Inflation in China: prices are rising at the fastest rate in 3 years, but slower than the authorities want

China's consumer inflation rose to its highest level in nearly three years in December as food prices rose. Looking at the entire last year, the consumer price index in the Middle Kingdom remained unchanged compared to 2024. Producers were still facing deflation.


China's consumer price index (CPI) rose 0.8% year-on-year in December, the National Bureau of Statistics (NBS) reported on Friday. Thus, inflation in the world's second largest economy reached its highest level since February 2023. The reading was in line with the forecasts of surveyed economists and followed the November CPI increase of 0.7%.
Throughout 2025, Chinese consumer inflation remained unchanged compared to 2024, failing to meet Beijing's ambitions.. One of the main development goals set by the communist authorities for last year was to raise the CPI to 2%, as recalled by the state news agency Xinhua in a discussion of the reading.
According to government plans, the increase in inflation was to balance domestic supply and demand, while maintaining prices within the assumed range. Beijing wants to stimulate domestic consumption and for this purpose it used various tools last year, including: subsidies for household appliances and electronics, encouraging citizens to replace appliances with new ones.
Recently, the program was extended until 2026 and now the Chinese can receive state funding for the purchase of smartphones, tablets, smartwatches, fitness bands or smart glasses. Beijing will allocate 62.5 billion yuan for subsidies, i.e. over PLN 32 billion in Polish currency.
More expensive food, gold madness and producer inflation
According to NBS data presented on Friday, food prices increased by 1.1% in December and, according to Chinese statisticians, they had a decisive impact on the final inflation reading. The cold winter led to a shortage of fresh vegetables. Their prices increased by 18.2% in December. Pork prices also increased significantly, with prices increasing by 14.6%.
Core inflation, which excludes volatile food and energy prices, rose 1.2% year-on-year in December, unchanged from the previous month's reading. Gold jewelry remained an interesting category of goods included in the statistics. Prices in China rose 68.5% year-on-year in December, illustrating the speculative frenzy for the precious metal that has gripped the country and extends far beyond bars and coins.
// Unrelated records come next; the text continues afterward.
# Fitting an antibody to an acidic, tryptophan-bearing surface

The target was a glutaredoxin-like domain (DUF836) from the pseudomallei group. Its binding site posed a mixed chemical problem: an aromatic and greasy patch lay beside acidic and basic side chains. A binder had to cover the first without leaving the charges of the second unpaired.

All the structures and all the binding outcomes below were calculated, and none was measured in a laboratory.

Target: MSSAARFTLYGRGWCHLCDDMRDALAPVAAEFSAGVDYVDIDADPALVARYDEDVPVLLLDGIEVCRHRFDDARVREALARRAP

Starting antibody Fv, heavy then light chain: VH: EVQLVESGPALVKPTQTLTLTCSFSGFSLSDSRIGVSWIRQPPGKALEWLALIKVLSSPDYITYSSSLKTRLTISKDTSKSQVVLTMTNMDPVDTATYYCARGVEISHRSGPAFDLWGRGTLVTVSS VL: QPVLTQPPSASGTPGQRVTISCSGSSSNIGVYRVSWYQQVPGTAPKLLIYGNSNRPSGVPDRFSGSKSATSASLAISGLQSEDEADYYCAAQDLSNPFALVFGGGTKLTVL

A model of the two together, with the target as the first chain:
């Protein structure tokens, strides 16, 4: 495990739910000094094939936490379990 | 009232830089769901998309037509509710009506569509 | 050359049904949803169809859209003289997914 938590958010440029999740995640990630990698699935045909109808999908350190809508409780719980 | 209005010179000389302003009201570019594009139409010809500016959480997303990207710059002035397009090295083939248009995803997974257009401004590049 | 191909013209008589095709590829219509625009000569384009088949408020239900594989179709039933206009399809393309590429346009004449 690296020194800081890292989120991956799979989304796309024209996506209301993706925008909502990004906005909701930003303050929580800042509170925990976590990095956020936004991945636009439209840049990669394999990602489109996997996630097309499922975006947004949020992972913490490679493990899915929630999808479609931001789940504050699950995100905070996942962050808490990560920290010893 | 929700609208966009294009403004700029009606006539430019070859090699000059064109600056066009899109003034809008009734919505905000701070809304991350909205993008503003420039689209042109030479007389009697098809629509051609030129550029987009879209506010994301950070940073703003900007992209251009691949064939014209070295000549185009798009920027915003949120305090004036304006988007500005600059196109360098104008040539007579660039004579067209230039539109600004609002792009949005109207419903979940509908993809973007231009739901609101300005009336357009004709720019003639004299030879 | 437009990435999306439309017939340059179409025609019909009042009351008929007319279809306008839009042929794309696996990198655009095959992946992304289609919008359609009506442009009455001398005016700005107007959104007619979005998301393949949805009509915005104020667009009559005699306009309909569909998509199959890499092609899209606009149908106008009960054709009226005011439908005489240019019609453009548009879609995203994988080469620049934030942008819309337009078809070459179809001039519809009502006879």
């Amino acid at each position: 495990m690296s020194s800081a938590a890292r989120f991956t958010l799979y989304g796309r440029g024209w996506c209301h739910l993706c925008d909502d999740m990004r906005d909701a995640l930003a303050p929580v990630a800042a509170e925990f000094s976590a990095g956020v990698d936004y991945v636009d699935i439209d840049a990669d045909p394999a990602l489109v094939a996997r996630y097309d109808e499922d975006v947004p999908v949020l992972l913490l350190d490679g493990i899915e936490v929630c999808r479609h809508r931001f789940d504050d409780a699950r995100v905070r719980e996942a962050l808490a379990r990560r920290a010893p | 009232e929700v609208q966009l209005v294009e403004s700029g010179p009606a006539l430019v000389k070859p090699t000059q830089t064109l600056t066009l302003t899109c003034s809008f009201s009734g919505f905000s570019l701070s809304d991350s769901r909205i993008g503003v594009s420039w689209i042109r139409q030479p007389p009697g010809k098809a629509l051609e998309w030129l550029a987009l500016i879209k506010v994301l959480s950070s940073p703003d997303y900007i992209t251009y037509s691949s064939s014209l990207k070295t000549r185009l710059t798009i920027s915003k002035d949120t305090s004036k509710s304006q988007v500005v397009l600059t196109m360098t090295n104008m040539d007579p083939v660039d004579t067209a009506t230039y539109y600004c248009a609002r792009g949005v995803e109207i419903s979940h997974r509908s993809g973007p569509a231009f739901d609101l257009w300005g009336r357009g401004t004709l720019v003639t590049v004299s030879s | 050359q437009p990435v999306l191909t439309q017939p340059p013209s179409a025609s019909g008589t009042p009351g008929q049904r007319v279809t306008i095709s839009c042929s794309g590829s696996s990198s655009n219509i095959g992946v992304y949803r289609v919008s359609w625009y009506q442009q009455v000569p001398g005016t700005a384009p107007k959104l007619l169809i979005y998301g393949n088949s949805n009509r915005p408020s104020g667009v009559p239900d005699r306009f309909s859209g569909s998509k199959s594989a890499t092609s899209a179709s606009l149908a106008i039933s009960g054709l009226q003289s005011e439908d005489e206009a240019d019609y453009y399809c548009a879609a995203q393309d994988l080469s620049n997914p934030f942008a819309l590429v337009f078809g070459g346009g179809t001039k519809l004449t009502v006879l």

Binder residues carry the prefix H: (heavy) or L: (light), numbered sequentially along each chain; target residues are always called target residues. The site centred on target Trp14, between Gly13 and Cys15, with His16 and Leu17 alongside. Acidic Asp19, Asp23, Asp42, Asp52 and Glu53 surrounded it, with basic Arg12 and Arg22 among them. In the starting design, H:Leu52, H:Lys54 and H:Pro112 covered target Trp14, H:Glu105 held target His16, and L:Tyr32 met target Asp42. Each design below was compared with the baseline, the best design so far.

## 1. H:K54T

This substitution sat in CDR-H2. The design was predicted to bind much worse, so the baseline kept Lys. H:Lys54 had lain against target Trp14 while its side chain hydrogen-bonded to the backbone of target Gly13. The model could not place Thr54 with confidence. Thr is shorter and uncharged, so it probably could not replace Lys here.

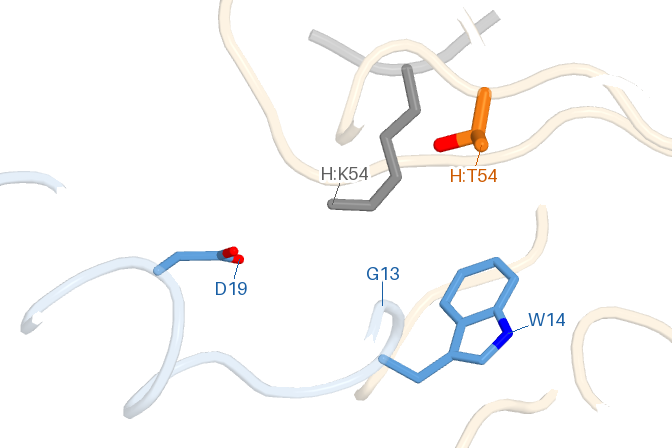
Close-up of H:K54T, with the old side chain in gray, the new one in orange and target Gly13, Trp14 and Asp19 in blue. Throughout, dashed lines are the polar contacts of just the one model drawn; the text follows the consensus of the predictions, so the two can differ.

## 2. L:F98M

Producer prices (so-called PPI inflation) fell by 1.9% in December compared to the previous year. The reading was better than the 2% withdrawal forecast and represented a marked slowdown from -2.2% in November, but producer deflation has persisted in China for more than three years. In other words, goods become cheaper when they leave the plant gate.
Depending on the media, interpretations of the presented data vary. According to Chinese state media agencies, the December inflation readings are evidence that the government's policies aimed at stimulating domestic demand are having a positive impact on the economy.
“CNBC” commented, however, that Beijing's stimulus measures implemented so far, including consumer subsidy programs, have actually done little to stimulate demand and the Chinese are still counting every yuan, fearing about the labor market and the ongoing crisis in the real estate sector.
China's real GDP growth is likely to slow to 4.5% in the fourth quarter, down from 4.8% in the third quarter, according to Bank of America economists. President Xi Jinping declared during the annual meeting with the China People's Political Consultative Conference (CPPCC) that the world's second economy will achieve its growth target of 5% in 2025. However, exports remain its main driving force, while the foundations are crumbling, as evidenced by the lowest level of investment since the late 1990s.